You can use this money for college (degree and certificate programs), flight training, apprenticeship/on-the-job training, and correspondence courses. If you take remedial, deficiency, or refresher courses, they may be approved under certain circumstances as well.
Montgomery GI Bill-Selected Reserve (MGIB-SR)
Even if you weren’t full-time Active Duty, you may be eligible for GI Bill benefits and military financial aid as a member of the Selected Reserve. This includes the Army Reserve, Navy Reserve, Air Force Reserve, Marine Corps Reserve, and Coast Guard Reserve, as well as the Army National Guard and the Air National Guard.
Depending on your status, you may be able to get up to three years of benefits. Eligibility depends on which Reserve duties you’ve performed, but you must have made at least a six-year obligation, signed after June 30, 1985. (If you’re an officer, you must have agreed to serve six years in addition to your original obligation.)
In addition to having made a six-year commitment, you must complete your initial active duty for training (IADT) and have received your high school diploma or equivalency before completing it. Unlike the MGIB-AD, 12 hours toward a college degree won’t meet this requirement. Last but not least, you must be in good standing with your active Selected Reserve unit.
Reserve Educational Assistance Program (REAP)
REAP is a benefit providing educational assistance for various Reserve troops who are called or ordered to active service in response to a war or national emergency. Depending on your circumstances, you may be eligible for education benefits or scholarships for college or for an increase in your current benefits. The Department of Defense (DOD) and the Department of Homeland Security (DHS) determine eligibility as appropriate.
Generally, you are eligible for REAP if you are a member of a Reserve component who served on active duty on or after September 11, 2001 for at least 90 consecutive days under a contingency operation. You may be able to get up to three years of benefits.
If the cost of just getting accepted to college is daunting, reimbursement for most college admission and course credit testing is available. Registration and administration fees may be reimbursed, as well as any fees you pay for specialized testing.
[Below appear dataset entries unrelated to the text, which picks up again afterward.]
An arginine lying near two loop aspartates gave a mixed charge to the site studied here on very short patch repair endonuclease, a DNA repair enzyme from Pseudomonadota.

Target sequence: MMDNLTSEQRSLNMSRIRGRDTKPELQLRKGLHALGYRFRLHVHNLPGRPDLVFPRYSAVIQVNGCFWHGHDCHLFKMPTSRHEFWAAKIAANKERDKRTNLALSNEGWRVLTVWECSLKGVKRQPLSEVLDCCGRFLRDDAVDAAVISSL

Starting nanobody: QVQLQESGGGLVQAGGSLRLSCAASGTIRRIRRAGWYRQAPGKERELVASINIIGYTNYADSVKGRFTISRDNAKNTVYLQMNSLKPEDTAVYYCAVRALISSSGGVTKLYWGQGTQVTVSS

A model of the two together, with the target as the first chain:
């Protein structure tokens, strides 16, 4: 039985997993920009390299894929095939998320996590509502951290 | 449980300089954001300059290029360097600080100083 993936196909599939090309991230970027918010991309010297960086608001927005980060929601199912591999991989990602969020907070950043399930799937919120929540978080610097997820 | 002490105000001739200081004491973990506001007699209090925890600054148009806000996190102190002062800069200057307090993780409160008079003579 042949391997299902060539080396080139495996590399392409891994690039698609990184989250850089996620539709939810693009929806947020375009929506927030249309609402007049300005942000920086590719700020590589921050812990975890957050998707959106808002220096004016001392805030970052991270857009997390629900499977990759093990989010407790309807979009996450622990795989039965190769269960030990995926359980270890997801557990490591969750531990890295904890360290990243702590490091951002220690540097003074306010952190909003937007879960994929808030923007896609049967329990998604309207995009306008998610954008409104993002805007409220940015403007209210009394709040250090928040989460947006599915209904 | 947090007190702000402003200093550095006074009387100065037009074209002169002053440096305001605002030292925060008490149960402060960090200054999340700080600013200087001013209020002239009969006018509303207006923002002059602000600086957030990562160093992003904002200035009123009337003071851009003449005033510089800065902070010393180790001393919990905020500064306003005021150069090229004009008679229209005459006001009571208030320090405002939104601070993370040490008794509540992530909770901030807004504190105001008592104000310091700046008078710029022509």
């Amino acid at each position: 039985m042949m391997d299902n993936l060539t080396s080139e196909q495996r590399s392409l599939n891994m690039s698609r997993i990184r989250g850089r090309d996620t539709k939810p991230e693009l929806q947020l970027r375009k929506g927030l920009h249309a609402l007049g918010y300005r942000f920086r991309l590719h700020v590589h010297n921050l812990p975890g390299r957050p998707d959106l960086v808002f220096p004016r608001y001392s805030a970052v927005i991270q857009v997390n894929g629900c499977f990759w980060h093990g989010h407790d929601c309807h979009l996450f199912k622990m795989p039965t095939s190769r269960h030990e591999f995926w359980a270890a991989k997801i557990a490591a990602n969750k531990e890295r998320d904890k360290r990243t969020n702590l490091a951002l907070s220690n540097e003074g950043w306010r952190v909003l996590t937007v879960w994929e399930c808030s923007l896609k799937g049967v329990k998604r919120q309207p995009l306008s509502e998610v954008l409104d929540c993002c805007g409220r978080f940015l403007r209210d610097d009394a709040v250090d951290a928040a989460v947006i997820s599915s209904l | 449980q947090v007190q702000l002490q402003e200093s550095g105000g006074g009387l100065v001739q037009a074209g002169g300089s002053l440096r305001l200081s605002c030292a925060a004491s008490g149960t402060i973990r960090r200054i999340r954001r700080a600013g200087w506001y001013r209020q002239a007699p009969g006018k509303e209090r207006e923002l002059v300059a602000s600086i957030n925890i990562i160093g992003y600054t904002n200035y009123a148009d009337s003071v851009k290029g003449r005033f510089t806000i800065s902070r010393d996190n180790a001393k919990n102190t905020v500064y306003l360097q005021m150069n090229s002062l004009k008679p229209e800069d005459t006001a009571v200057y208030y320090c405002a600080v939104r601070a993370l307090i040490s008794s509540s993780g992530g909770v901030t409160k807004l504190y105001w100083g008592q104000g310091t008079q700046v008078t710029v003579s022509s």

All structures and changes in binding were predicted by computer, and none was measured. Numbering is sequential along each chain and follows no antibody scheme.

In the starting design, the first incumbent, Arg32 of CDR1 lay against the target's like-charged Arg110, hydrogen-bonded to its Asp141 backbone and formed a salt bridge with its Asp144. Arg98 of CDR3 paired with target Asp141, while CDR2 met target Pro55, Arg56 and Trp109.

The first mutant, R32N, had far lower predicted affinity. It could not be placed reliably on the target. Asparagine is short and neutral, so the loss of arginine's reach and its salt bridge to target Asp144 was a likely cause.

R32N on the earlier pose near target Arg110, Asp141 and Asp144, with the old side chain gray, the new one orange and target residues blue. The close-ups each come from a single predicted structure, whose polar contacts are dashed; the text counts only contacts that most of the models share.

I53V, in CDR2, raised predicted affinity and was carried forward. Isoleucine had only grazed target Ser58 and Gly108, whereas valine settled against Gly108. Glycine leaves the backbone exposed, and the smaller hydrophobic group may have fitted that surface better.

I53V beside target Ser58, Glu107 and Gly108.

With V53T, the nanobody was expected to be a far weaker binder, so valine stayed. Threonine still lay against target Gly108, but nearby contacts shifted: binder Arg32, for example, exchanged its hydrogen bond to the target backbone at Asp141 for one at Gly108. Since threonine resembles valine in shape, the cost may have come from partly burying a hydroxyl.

Additional test-related costs outside of the actual tests themselves however, are not eligible for reimbursement. (This includes test-prep and practice test materials.) Currently, this program is only available for MGIB-AD and VEAP. Tests currently approved for reimbursement include:
- SAT (Scholastic Assessment Test)
- LSAT (Law School Admission Test)
- GRE (Graduate Record Exam)
- GMAT (Graduate Management Admission Test)
- AP (Advanced Placement Exam)
- CLEP (College-Level Examination Program)
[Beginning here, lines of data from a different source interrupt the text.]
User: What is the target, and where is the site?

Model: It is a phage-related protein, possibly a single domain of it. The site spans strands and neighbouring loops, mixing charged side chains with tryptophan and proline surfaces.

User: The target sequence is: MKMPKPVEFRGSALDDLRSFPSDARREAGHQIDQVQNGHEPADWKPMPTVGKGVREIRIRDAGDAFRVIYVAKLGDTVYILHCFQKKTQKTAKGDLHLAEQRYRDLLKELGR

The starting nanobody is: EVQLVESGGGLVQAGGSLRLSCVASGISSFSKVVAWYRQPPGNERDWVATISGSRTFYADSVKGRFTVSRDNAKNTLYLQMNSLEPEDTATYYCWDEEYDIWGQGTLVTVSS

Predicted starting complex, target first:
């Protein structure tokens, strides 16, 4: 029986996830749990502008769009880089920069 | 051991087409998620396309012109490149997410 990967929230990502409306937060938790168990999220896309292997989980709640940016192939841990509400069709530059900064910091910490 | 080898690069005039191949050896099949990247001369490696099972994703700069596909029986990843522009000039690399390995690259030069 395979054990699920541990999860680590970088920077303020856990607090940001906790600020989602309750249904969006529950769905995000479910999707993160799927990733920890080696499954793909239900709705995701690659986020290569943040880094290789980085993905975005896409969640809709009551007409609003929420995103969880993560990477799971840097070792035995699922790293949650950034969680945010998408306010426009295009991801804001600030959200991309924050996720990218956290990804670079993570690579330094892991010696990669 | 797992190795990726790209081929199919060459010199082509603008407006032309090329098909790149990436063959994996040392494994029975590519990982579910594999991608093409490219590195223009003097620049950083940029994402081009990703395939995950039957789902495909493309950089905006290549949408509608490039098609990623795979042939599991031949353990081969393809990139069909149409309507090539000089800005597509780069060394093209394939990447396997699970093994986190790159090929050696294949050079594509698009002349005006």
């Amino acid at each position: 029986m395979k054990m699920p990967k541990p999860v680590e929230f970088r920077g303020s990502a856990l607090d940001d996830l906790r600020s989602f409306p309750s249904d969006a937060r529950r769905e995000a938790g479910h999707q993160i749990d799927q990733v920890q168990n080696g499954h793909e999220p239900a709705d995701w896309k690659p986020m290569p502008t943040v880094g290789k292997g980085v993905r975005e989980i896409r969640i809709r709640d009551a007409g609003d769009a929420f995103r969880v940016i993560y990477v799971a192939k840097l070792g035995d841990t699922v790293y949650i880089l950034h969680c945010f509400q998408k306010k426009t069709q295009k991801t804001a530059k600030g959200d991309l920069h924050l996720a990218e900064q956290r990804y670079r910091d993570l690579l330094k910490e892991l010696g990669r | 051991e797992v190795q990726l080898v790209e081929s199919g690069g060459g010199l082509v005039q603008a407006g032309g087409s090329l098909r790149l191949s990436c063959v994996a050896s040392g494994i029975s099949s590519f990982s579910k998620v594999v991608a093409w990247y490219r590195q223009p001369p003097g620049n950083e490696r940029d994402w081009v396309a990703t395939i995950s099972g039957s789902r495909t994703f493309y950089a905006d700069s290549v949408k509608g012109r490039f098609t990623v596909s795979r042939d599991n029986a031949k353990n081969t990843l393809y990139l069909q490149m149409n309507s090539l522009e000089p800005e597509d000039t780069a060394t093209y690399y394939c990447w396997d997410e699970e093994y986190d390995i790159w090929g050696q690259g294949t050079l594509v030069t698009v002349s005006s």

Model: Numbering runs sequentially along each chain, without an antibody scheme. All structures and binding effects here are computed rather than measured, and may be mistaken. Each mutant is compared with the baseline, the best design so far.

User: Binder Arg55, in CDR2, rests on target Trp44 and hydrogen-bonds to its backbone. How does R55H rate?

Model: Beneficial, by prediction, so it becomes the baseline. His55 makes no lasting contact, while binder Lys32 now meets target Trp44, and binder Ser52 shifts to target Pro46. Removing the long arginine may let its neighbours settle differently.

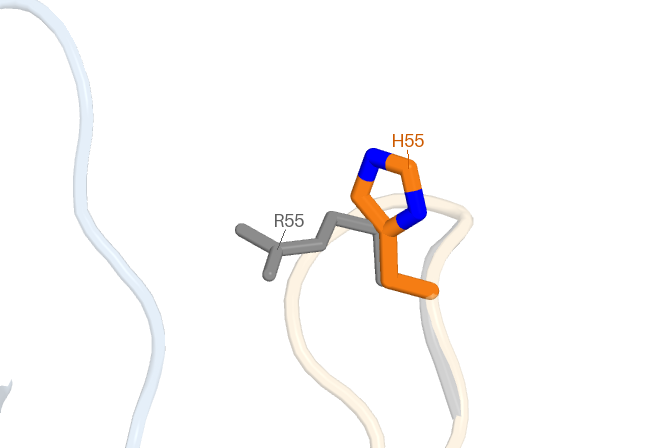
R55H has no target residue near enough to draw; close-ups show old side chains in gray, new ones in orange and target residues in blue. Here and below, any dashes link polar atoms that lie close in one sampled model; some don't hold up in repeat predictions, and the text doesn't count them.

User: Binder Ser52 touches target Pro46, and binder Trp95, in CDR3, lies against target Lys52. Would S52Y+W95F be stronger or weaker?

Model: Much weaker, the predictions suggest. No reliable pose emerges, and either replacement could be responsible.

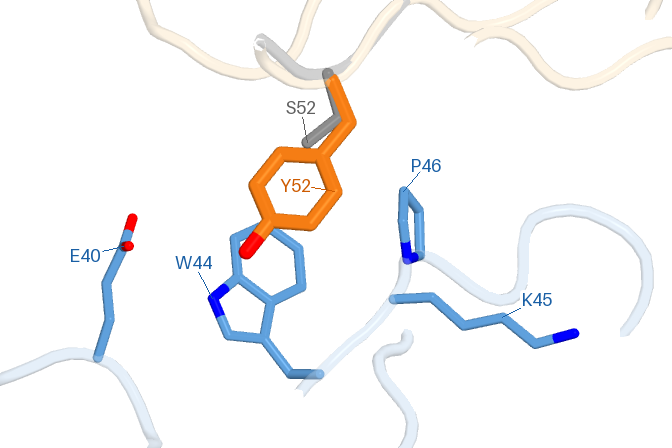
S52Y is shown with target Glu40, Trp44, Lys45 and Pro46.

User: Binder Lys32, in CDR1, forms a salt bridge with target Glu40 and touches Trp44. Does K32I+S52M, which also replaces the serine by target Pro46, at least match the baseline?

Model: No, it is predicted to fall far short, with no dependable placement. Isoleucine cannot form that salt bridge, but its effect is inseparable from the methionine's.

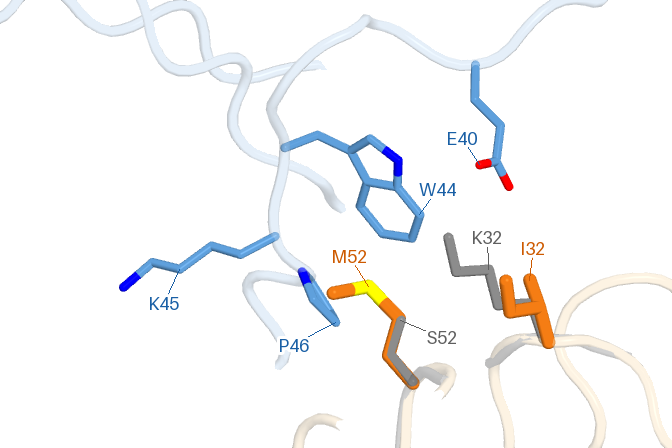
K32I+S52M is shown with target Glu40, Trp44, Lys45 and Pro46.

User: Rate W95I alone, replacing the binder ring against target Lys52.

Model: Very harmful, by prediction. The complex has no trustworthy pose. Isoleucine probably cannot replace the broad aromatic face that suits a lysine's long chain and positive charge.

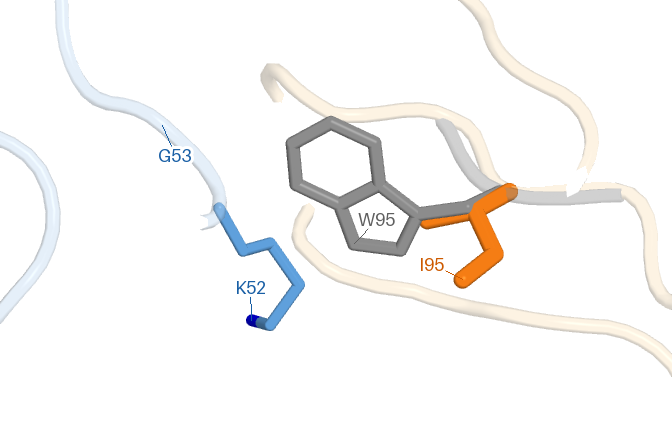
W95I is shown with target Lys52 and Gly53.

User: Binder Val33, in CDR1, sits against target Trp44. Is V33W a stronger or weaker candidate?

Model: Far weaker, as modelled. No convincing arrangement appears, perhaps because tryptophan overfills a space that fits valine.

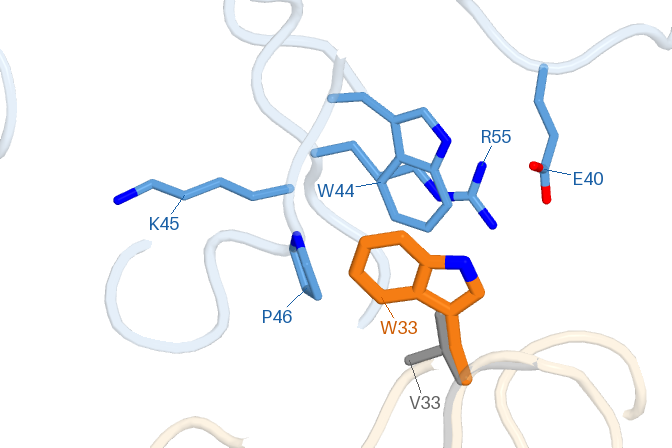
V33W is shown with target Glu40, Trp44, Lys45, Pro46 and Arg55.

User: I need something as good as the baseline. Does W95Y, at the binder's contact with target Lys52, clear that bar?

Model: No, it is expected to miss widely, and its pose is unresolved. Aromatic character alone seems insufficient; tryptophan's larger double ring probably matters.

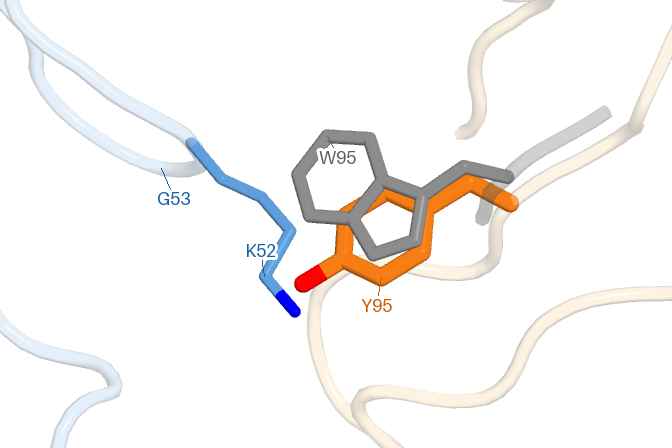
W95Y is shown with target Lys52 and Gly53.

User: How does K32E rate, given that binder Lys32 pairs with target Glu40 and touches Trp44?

- ACT (American College Testing Program)
- DAT (Dental Admissions Test)
- MAT (Miller Analogies Test)
- MCAT (Medical College Admissions Test)
- OAT (Optometry Admissions Testing)
- PCAT (Pharmacy College Admissions Test)
- TOEFL (Test of English as a Foreign Language)
- DSST (DANTES Subject Standardized Tests)
- ECE (Excelsior College Examinations)
More information about money for college
For more detailed information, check out www.gibill.va.gov. As a military veteran, you may be eligible for benefits under more than one program and according to the VA, you can receive up to 48 months of benefits under any combination of these programs. Make sure you check them all out!